ASSIGNMENT
Reproduce the first line of the entries that follow and each later line, word for word, ending with the one containing "A model of the".

Data extracted from a collection:
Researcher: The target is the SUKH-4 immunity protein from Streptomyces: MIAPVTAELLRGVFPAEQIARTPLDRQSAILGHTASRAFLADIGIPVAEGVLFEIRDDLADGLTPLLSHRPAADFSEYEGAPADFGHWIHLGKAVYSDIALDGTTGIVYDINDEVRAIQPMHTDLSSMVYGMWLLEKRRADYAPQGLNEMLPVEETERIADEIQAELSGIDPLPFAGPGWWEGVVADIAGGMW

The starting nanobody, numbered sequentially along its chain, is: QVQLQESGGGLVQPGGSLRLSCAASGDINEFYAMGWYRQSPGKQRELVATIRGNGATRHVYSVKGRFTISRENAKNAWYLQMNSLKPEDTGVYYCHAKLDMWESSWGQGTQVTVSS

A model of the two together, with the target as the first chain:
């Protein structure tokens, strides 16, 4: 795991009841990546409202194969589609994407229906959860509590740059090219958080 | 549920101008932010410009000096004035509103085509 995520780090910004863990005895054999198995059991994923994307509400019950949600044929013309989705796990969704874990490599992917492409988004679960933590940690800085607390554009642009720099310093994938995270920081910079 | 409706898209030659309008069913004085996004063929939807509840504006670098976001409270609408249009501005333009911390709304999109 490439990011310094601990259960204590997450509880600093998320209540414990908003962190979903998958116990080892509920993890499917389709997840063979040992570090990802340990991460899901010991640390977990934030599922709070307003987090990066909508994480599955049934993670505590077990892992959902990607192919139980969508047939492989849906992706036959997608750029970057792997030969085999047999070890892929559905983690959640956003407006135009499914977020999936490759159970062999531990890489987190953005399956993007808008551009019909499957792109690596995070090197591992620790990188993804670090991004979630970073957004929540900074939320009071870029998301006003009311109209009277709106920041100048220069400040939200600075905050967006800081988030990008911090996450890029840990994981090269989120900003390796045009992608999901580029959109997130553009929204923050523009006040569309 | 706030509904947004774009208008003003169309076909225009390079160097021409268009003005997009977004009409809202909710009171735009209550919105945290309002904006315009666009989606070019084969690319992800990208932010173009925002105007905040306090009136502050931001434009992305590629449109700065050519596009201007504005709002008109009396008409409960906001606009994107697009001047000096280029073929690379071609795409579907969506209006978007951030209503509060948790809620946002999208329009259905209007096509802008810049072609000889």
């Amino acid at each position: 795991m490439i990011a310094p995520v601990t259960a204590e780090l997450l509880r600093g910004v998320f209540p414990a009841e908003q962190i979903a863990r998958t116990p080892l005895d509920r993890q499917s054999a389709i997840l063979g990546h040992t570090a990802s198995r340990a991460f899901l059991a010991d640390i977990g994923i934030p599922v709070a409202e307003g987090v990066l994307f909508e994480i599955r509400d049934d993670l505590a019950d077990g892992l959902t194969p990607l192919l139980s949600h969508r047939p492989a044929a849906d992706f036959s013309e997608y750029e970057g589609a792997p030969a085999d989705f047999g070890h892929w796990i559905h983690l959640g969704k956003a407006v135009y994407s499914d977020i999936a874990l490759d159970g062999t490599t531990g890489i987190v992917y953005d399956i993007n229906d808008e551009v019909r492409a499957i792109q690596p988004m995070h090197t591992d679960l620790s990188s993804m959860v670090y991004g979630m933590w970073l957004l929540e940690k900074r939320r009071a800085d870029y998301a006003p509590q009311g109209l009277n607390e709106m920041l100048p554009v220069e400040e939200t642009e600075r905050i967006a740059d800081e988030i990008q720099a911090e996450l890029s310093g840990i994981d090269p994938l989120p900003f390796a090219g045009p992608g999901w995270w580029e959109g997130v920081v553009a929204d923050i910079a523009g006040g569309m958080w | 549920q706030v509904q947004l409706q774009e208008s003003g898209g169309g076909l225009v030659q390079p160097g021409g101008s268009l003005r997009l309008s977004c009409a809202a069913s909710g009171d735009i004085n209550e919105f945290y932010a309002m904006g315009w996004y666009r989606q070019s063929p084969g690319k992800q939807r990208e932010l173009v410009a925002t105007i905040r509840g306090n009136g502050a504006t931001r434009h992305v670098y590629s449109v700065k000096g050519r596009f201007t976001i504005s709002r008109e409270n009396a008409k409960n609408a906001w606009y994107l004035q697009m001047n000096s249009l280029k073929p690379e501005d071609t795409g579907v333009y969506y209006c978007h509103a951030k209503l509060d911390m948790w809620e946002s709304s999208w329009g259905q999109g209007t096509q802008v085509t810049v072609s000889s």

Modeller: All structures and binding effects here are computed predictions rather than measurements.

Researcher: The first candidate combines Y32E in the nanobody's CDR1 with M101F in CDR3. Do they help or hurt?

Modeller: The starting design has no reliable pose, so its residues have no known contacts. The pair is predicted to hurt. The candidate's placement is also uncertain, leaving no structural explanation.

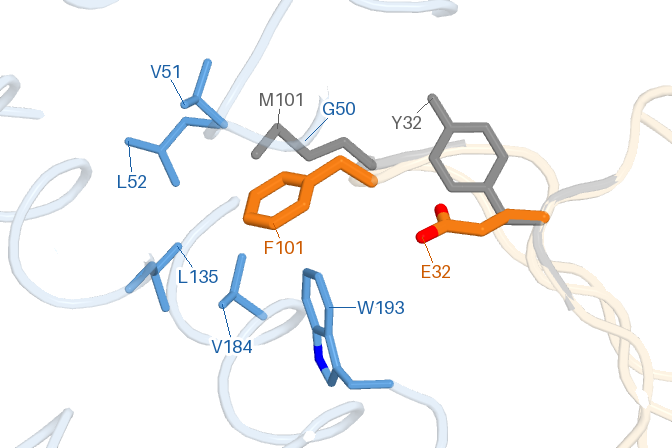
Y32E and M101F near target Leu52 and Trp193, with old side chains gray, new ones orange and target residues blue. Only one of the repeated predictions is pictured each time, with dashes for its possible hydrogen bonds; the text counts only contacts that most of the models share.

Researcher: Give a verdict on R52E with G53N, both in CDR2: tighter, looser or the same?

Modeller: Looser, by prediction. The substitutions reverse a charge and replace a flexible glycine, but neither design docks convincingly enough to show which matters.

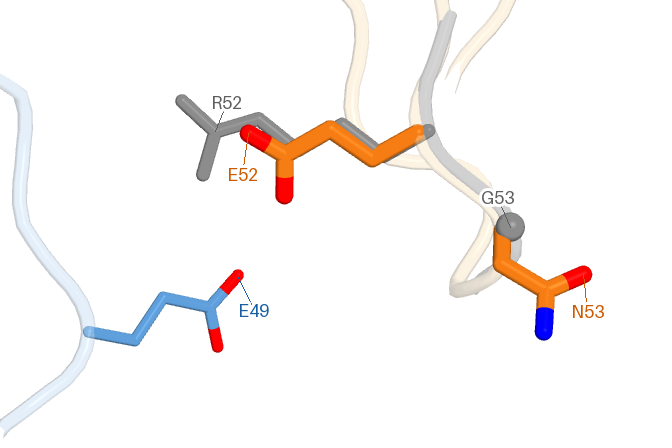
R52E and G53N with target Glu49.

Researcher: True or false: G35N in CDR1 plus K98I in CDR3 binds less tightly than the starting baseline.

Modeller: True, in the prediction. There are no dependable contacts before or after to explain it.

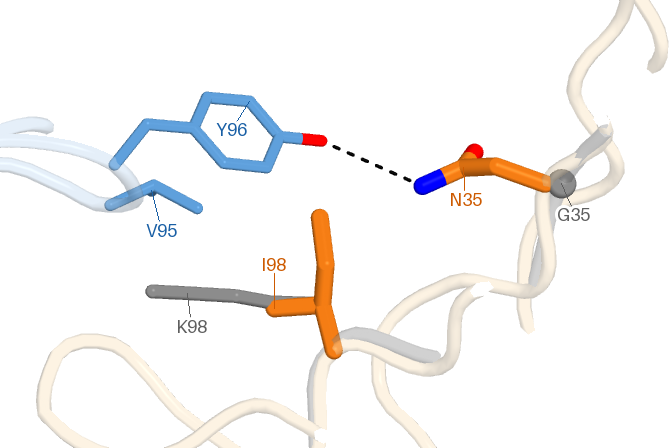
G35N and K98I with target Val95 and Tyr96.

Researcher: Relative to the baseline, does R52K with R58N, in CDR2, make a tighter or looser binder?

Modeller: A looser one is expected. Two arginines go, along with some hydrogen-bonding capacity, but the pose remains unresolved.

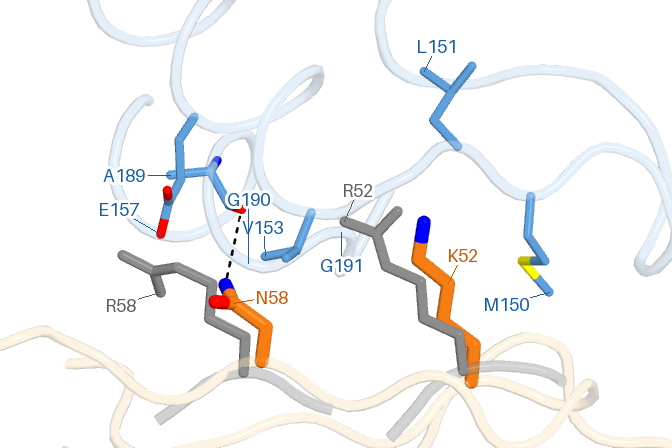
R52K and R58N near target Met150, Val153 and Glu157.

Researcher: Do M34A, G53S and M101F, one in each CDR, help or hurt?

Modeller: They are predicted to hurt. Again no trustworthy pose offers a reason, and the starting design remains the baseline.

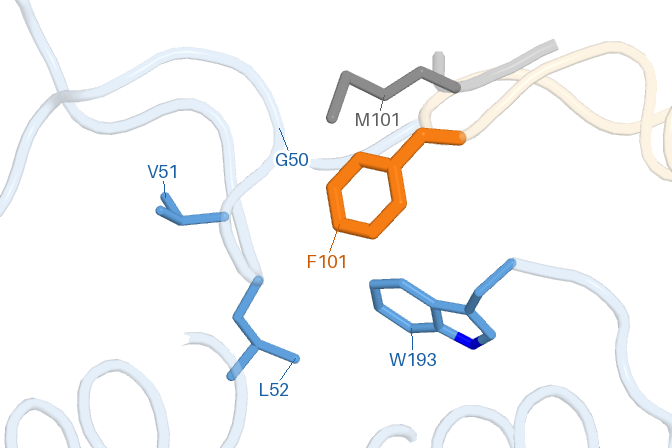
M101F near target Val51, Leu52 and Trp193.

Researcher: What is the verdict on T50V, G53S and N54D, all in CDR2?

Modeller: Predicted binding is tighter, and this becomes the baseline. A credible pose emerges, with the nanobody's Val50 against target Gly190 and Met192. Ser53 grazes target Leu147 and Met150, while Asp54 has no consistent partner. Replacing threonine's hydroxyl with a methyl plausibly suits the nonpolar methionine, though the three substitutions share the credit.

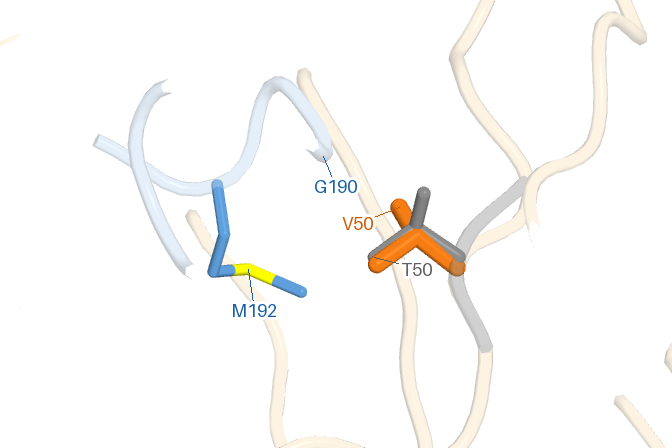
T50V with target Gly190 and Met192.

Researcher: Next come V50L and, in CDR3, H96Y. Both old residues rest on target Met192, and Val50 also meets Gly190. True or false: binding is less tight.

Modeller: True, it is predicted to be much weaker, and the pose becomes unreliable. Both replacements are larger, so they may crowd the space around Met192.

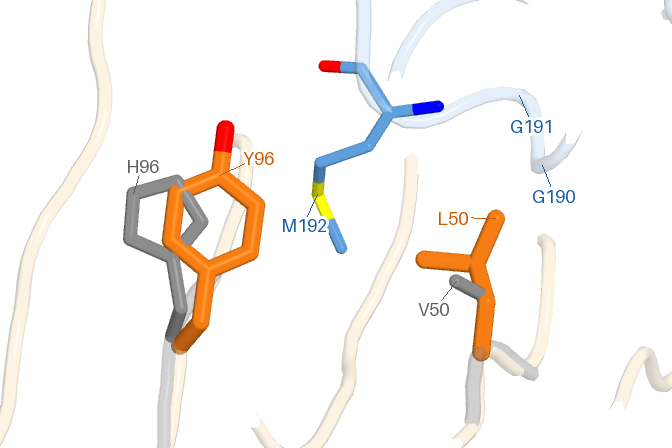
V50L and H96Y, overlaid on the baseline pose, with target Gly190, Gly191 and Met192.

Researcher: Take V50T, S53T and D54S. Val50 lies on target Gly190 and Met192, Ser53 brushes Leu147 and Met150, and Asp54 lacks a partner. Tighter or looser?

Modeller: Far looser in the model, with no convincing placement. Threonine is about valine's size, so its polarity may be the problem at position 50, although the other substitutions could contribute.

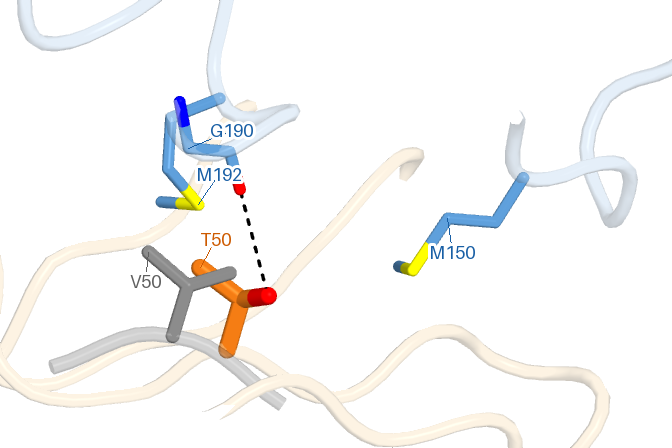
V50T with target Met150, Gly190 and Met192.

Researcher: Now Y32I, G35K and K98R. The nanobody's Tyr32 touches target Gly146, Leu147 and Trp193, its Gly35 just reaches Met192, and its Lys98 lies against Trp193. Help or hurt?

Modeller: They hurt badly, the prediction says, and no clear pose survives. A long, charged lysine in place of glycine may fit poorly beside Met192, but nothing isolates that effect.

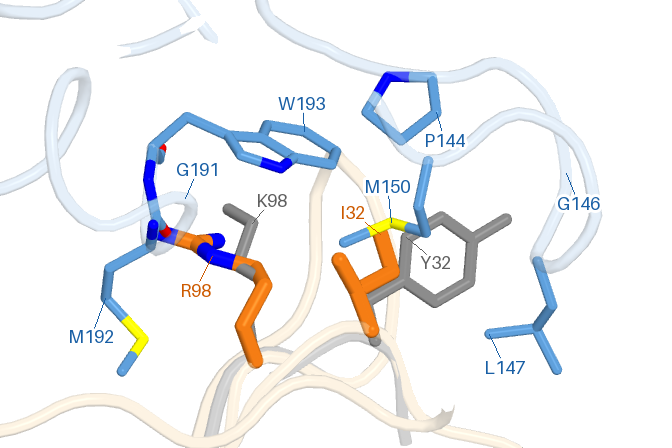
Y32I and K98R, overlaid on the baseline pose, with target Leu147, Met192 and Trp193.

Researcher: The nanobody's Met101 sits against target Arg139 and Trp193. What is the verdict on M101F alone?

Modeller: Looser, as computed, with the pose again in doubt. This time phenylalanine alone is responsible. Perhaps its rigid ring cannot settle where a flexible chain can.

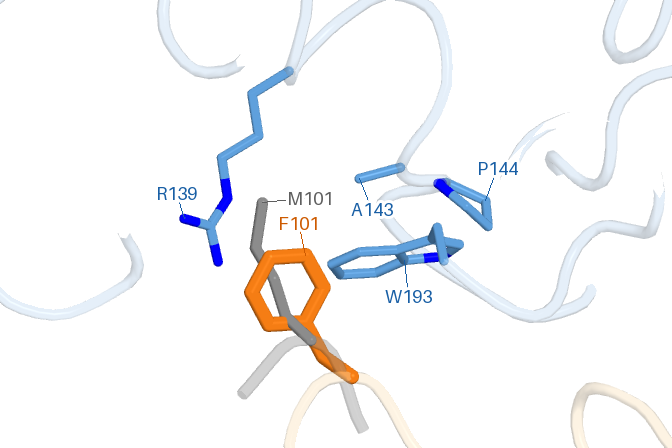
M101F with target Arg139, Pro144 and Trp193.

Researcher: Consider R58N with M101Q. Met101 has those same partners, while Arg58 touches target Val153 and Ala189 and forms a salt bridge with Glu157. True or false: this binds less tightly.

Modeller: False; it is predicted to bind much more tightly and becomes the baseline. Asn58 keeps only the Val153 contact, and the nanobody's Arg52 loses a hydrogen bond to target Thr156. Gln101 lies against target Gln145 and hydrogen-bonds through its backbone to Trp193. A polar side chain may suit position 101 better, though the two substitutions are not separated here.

RESPONSE TO THIS TASK
Researcher: The target is the SUKH-4 immunity protein from Streptomyces: MIAPVTAELLRGVFPAEQIARTPLDRQSAILGHTASRAFLADIGIPVAEGVLFEIRDDLADGLTPLLSHRPAADFSEYEGAPADFGHWIHLGKAVYSDIALDGTTGIVYDINDEVRAIQPMHTDLSSMVYGMWLLEKRRADYAPQGLNEMLPVEETERIADEIQAELSGIDPLPFAGPGWWEGVVADIAGGMW

The starting nanobody, numbered sequentially along its chain, is: QVQLQESGGGLVQPGGSLRLSCAASGDINEFYAMGWYRQSPGKQRELVATIRGNGATRHVYSVKGRFTISRENAKNAWYLQMNSLKPEDTGVYYCHAKLDMWESSWGQGTQVTVSS

A model of the two together, with the target as the first chain:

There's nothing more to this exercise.